TITLE=Experimental and Numerical Simulation of Interlayer Propagation Path of Vertical Fractures in Shale

JOURNAL=Frontiers in Energy Research

VOLUME=Volume 9 - 2021

YEAR=2021

URL=https://www.frontiersin.org/journals/energy-research/articles/10.3389/fenrg.2021.797105

DOI=10.3389/fenrg.2021.797105

ISSN=2296-598X

ABSTRACT=The complex fracture network formed by volume fracturing of shale gas reservoir is very important to the effect of reservoir reconstruction. The existence of bedding interface will change the propagation path of vertical fractures and affect the reservoir reconstruction range in the height direction. Therefore, it is of great significance to study the propagation path law of vertical fractures in shale reservoir. Firstly, the mechanical parameters of natural outcrop shale core are tested by three-point bending experiment, and the interlayer propagation path of vertical fractures is studied. Considering the difference between the experimental environment and the actual fracturing conditions of shale reservoir, based on the Cohesive element and considering the fluid-solid-damage coupling in the process of hydraulic fracturing, a two-dimensional numerical model of vertical fracture interlayer propagation is established. The interlayer propagation path of vertical fractures under different reservoir properties and construction parameters is calculated.

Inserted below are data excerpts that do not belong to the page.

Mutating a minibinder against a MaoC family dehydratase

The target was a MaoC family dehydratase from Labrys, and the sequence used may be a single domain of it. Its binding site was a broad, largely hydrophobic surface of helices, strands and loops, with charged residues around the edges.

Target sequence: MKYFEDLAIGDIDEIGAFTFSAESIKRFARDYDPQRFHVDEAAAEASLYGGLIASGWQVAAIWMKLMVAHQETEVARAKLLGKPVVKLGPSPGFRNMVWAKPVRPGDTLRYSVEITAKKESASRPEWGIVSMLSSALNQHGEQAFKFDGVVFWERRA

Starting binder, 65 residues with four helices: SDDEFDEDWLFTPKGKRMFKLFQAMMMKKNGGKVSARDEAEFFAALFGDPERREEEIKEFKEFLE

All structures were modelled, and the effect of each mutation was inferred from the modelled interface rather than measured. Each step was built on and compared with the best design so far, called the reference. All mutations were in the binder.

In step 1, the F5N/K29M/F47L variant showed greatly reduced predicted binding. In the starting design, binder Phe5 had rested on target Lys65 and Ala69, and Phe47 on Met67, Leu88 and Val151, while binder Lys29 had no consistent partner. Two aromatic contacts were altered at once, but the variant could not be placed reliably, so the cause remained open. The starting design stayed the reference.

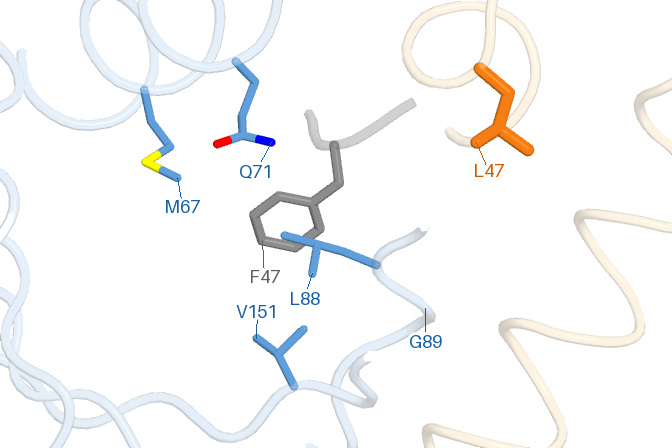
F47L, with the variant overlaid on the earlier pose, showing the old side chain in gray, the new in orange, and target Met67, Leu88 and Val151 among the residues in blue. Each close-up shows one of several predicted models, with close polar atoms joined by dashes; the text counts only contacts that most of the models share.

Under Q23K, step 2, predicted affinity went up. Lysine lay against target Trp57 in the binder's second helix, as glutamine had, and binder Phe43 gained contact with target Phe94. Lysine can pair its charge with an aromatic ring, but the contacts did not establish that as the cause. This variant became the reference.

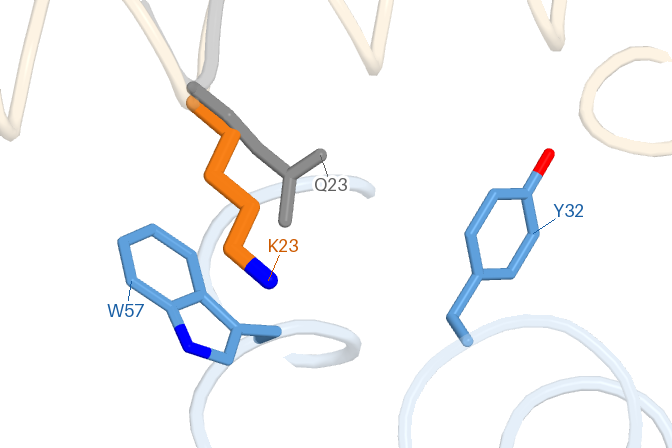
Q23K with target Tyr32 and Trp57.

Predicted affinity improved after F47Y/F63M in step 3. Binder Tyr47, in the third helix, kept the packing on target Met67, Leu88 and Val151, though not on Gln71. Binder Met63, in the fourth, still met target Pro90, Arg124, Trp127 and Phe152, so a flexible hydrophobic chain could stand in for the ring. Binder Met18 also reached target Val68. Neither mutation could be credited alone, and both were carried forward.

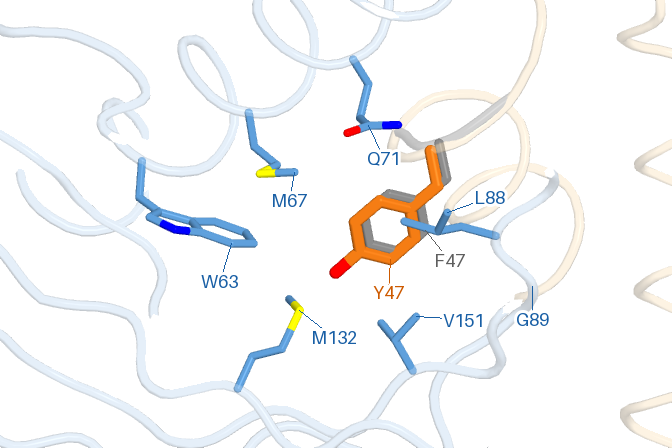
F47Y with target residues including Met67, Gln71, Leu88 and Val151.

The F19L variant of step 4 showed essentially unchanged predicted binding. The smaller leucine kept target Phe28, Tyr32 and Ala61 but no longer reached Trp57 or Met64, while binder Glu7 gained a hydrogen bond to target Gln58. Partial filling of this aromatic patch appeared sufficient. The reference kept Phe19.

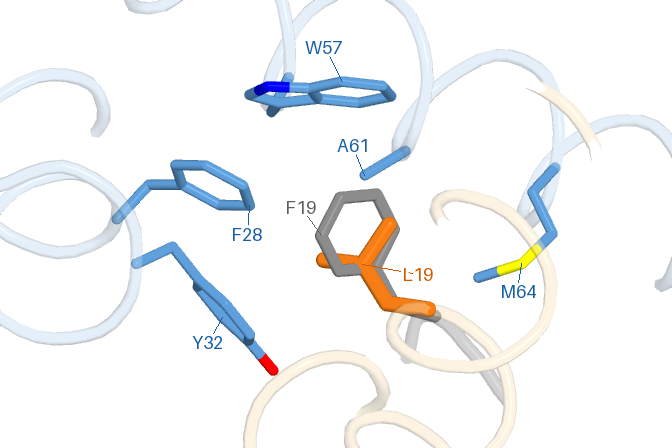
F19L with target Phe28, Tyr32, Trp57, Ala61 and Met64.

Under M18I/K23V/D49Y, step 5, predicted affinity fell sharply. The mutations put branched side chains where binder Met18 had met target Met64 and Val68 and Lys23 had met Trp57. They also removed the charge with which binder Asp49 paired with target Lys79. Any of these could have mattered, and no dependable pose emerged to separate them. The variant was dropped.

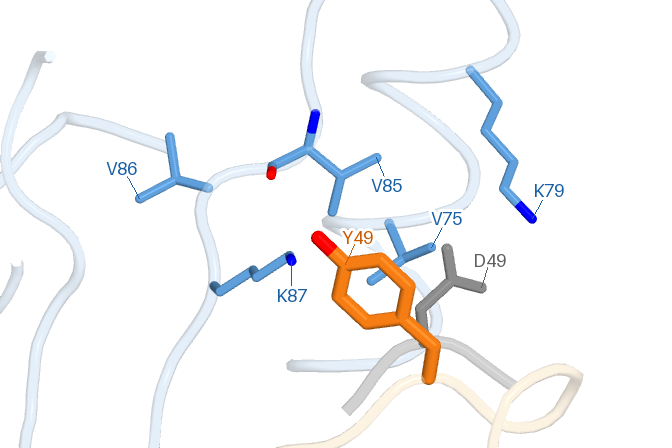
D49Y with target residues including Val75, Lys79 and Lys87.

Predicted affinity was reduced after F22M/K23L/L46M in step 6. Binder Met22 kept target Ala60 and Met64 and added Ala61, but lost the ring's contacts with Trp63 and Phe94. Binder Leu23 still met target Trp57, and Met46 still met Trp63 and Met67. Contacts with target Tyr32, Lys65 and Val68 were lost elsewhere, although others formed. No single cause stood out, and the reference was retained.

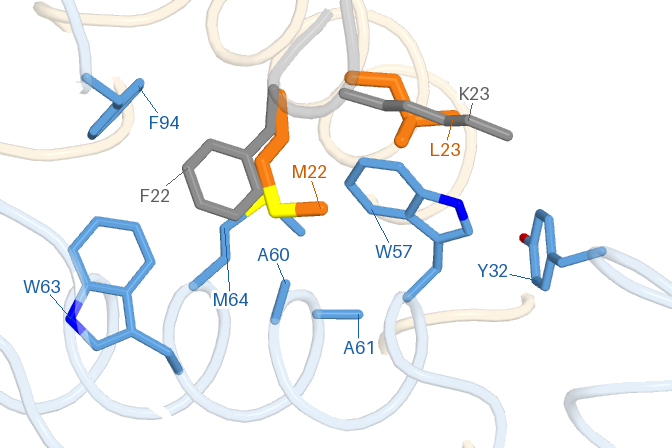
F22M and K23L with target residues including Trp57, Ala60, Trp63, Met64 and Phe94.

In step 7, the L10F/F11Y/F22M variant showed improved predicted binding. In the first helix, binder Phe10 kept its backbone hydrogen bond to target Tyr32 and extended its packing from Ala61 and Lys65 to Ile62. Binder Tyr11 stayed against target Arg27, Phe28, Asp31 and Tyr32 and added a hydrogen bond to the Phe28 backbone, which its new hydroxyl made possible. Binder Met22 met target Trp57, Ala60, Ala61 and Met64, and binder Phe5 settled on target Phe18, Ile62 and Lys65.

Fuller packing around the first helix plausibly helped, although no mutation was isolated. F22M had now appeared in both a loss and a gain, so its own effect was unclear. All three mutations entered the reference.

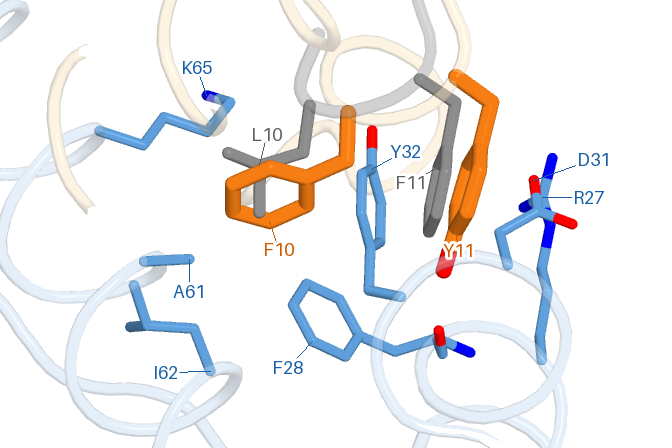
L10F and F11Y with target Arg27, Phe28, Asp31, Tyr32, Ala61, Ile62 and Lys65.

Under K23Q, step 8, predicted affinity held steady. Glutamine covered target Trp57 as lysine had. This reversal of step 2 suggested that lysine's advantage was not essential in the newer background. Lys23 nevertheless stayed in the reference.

According to the experimental results, the strength of bedding interface is the weakest, the crack propagation resistance along the bedding interface is the smallest, and the crack propagation path is straight; When the fracture is orthogonal or perpendicular to the bedding interface, the fracture propagation resistance is large, and the fracture appears arc propagation path or deflection. According to the numerical simulation results, the difference between vertical stress and minimum horizontal in-situ stress difference, interlayer in-situ stress difference and interface stiffness will have a significant impact on the propagation path of vertical fractures; Large displacement fluid injection and high viscosity fluid injection help vertical fractures pass through the bedding interface, and low viscosity fracturing fluid helps to open the bedding interface. This research work is helpful to better understand the characteristics of bedding shale and the interlayer propagation law of vertical fractures, and to form the stimulation strategy of shale gas reservoir.